:: Source material

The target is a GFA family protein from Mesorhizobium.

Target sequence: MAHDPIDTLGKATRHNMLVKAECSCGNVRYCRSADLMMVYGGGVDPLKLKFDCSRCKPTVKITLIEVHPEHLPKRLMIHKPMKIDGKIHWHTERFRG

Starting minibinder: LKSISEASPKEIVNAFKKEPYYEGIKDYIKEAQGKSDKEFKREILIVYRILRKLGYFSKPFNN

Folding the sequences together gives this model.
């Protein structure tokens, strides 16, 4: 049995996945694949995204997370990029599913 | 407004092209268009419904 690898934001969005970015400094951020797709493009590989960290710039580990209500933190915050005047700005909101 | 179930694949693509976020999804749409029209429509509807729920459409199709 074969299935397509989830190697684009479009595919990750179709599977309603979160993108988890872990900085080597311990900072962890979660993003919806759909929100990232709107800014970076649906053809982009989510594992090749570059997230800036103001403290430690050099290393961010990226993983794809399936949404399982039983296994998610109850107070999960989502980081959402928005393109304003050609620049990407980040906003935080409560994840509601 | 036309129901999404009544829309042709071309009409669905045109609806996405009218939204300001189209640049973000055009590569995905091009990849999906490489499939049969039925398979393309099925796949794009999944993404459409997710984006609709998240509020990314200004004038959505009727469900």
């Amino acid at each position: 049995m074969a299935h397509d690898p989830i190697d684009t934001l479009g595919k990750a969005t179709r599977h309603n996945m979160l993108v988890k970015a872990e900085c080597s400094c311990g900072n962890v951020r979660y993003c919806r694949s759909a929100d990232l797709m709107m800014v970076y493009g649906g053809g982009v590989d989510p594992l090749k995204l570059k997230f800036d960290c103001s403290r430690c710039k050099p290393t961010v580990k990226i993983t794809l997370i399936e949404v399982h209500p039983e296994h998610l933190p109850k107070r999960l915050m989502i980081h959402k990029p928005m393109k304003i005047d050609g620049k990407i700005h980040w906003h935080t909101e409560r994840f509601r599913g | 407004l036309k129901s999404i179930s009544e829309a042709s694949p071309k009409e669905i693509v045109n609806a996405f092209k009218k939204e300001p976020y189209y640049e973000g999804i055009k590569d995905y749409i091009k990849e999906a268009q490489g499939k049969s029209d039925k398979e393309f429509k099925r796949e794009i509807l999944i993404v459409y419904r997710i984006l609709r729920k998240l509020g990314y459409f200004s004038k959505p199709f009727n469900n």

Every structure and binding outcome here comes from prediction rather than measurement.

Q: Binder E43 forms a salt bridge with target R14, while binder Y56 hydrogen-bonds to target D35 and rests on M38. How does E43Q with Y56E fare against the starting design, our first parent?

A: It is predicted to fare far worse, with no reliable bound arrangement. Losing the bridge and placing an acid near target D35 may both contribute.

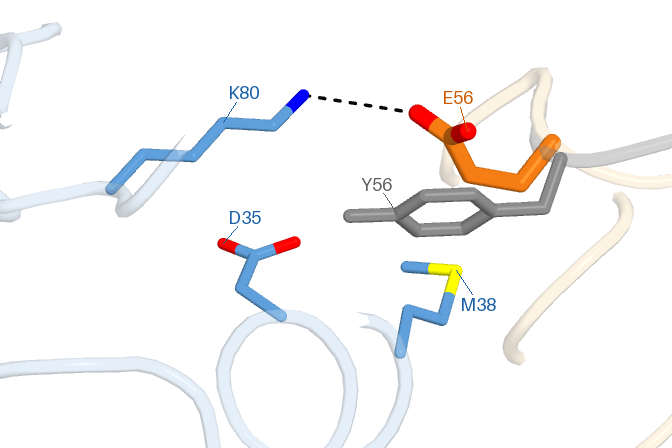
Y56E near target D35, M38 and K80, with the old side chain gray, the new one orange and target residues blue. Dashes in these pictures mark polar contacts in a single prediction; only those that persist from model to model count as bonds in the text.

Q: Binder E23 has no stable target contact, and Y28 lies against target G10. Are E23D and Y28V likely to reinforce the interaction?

::::

● To do:
Exactly as they stand, retype all the entries, but omit the pictures.

● Completed task:
The target is a GFA family protein from Mesorhizobium.

Target sequence: MAHDPIDTLGKATRHNMLVKAECSCGNVRYCRSADLMMVYGGGVDPLKLKFDCSRCKPTVKITLIEVHPEHLPKRLMIHKPMKIDGKIHWHTERFRG

Starting minibinder: LKSISEASPKEIVNAFKKEPYYEGIKDYIKEAQGKSDKEFKREILIVYRILRKLGYFSKPFNN

Folding the sequences together gives this model.
């Protein structure tokens, strides 16, 4: 049995996945694949995204997370990029599913 | 407004092209268009419904 690898934001969005970015400094951020797709493009590989960290710039580990209500933190915050005047700005909101 | 179930694949693509976020999804749409029209429509509807729920459409199709 074969299935397509989830190697684009479009595919990750179709599977309603979160993108988890872990900085080597311990900072962890979660993003919806759909929100990232709107800014970076649906053809982009989510594992090749570059997230800036103001403290430690050099290393961010990226993983794809399936949404399982039983296994998610109850107070999960989502980081959402928005393109304003050609620049990407980040906003935080409560994840509601 | 036309129901999404009544829309042709071309009409669905045109609806996405009218939204300001189209640049973000055009590569995905091009990849999906490489499939049969039925398979393309099925796949794009999944993404459409997710984006609709998240509020990314200004004038959505009727469900």
């Amino acid at each position: 049995m074969a299935h397509d690898p989830i190697d684009t934001l479009g595919k990750a969005t179709r599977h309603n996945m979160l993108v988890k970015a872990e900085c080597s400094c311990g900072n962890v951020r979660y993003c919806r694949s759909a929100d990232l797709m709107m800014v970076y493009g649906g053809g982009v590989d989510p594992l090749k995204l570059k997230f800036d960290c103001s403290r430690c710039k050099p290393t961010v580990k990226i993983t794809l997370i399936e949404v399982h209500p039983e296994h998610l933190p109850k107070r999960l915050m989502i980081h959402k990029p928005m393109k304003i005047d050609g620049k990407i700005h980040w906003h935080t909101e409560r994840f509601r599913g | 407004l036309k129901s999404i179930s009544e829309a042709s694949p071309k009409e669905i693509v045109n609806a996405f092209k009218k939204e300001p976020y189209y640049e973000g999804i055009k590569d995905y749409i091009k990849e999906a268009q490489g499939k049969s029209d039925k398979e393309f429509k099925r796949e794009i509807l999944i993404v459409y419904r997710i984006l609709r729920k998240l509020g990314y459409f200004s004038k959505p199709f009727n469900n």

Every structure and binding outcome here comes from prediction rather than measurement.

Q: Binder E43 forms a salt bridge with target R14, while binder Y56 hydrogen-bonds to target D35 and rests on M38. How does E43Q with Y56E fare against the starting design, our first parent?

A: It is predicted to fare far worse, with no reliable bound arrangement. Losing the bridge and placing an acid near target D35 may both contribute.

Y56E near target D35, M38 and K80, with the old side chain gray, the new one orange and target residues blue. Dashes in these pictures mark polar contacts in a single prediction; only those that persist from model to model count as bonds in the text.

Q: Binder E23 has no stable target contact, and Y28 lies against target G10. Are E23D and Y28V likely to reinforce the interaction?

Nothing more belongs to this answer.